Ausschlaggebend für die endgültige Auswahl ist dann der
vom sozialen Milieu (mit-)geprägte Habitus in Form von
Wahrnehmungs-, Denk- und Handlungsmustern. Die Autoren nennen in diesem
Sinne "die intime Kenntnis der in diesen Kreisen geltenden Dress-
und Benimm-Codes, eine breite Allgemeinbildung, unternehmerisches
Denken und vor allem Souveränität in Auftreten und Verhalten.

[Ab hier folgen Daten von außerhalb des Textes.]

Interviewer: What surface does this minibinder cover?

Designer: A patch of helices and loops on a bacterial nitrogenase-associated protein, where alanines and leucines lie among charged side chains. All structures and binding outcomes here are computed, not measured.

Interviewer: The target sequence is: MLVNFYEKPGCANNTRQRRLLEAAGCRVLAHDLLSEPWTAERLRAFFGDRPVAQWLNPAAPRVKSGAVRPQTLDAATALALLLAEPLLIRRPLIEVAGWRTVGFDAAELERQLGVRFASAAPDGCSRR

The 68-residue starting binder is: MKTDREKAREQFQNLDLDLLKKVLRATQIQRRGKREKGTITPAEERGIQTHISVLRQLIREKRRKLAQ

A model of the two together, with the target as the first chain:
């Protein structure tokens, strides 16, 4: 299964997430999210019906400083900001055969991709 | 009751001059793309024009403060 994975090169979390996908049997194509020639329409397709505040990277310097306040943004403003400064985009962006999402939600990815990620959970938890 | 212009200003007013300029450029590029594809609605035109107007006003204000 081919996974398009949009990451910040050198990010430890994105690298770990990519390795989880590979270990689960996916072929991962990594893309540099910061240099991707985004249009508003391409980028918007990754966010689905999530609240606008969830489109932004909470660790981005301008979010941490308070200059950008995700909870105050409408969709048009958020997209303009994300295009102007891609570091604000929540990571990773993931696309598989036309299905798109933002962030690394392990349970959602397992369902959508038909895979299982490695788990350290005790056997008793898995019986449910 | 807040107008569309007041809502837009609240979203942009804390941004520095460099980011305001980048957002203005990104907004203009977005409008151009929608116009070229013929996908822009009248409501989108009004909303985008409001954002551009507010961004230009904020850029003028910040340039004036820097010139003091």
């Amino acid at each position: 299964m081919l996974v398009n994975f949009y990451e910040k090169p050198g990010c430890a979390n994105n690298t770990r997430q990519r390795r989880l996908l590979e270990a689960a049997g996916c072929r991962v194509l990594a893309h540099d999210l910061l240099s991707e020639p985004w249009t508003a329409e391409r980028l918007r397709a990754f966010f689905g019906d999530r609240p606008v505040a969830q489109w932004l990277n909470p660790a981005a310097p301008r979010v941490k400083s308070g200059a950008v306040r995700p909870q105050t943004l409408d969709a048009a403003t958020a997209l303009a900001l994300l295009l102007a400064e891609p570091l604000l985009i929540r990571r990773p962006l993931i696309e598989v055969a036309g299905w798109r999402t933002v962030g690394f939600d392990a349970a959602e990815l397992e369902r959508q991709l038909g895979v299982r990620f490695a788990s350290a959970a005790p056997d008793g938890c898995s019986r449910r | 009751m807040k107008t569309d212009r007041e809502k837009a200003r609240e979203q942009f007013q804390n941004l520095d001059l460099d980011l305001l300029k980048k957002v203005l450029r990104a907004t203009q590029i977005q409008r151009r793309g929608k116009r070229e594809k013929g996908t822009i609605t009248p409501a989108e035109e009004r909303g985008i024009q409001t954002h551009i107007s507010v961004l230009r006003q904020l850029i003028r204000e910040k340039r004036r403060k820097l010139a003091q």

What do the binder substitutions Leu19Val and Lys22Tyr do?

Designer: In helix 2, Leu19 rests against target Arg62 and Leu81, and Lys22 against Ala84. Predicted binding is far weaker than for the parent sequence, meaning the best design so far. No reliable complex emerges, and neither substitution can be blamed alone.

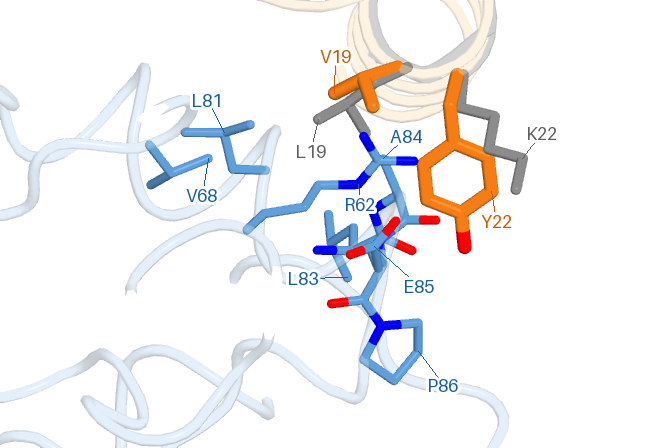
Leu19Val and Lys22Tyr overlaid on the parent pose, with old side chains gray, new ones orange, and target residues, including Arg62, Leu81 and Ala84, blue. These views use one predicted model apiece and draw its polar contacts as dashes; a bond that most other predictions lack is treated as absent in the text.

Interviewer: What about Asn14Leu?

(...) Da sie in einem kaum kalkulierbaren Umfeld Entscheidungen von
oft grosser Tragweite treffen müssen, suchen sie nach Menschen
, auf die sie sich verlassen können, deren Verhaltensmuster und
Einstellungen den eigenen ähneln" (S.458).
Ergänzend
zu all dem wirkt auch das soziale Kapital als karriererelevanter
Faktor: Dabei geht es selten um eine direkte Protegierung bekannter
KandidatInnen, sondern "'nur' um die Weitergabe von Informationen
über freiwerdende Positionen und die für ihre Besetzung
wichtigen Faktoren und Einflüsse im jeweiligen Unternehmen"
(S. 459).
Hartmann
und Kopp ziehen daraus folgendes Resümee: "Wer aus der Arbeiterklasse
oder den breiten Mittelschichten stammt und damit nicht über
den Habitus der 'besseren Kreise' verfügt, kann dieses Manko
in der Regel nicht wettmachen. Er wird zumeist nur zweiter Sieger
sein, sei er nun promoviert oder nicht" (ebd.).
Aus diesen
Ergebnissen lässt sich mit den Autoren (mit Blick auf Niklas
Luhmann und Ulrich Beck) auch ein gesellschaftstheoretisches Fazit
ziehen:
- Die systemtheoretische Unterstellung, dass die Vorteile funktionsspezifischer
Natur (in Form von Geld, Macht, Bildung usw.) auch in den Familien
kaum noch transferierbar seien, wird damit durch die Realität
widerlegt.
- Auch die vor dem Hintergrund der Individualisierungstheorie
entwickelte Vorstellung einer "Wahlbiographie", die
höchstens noch durch Arbeitsmarkt und Sozialstaat beeinflusst
wird, ist mit diesen Resultaten nicht vereinbar. Mit ihrer These,
dass "die Menschen also zur Individualisierung verdammt seien,
verkennen sie die weiterhin grosse Bedeutung herkunftsabhängiger
Lebensmuster" (S. 460f.).
"Der Sohn eines Staatsanwalts, eines Arztes, eines Geschäftsführers
oder eines mittelständischen Unternehmers trifft die Entscheidung,
ob er studiert, was er studiert und welchen Beruf er danach ergreift,
nicht nur durchweg auf dem Hintergrund der ausgesprochen oder unausgesprochen
an ihn herangetragenen familiären Erwartungen, er vollzieht
all seine Schritte auch auf dem Fundament, das ihm das Aufwachsen
in solchen Familien verschafft. (...) Es sind jedoch nicht nur die
materiellen Mittel, die dieses Fundament ausmachen. Es ist vor allem
der Habitus, der aus dem Aufwachsen in solchen Milieus resultiert.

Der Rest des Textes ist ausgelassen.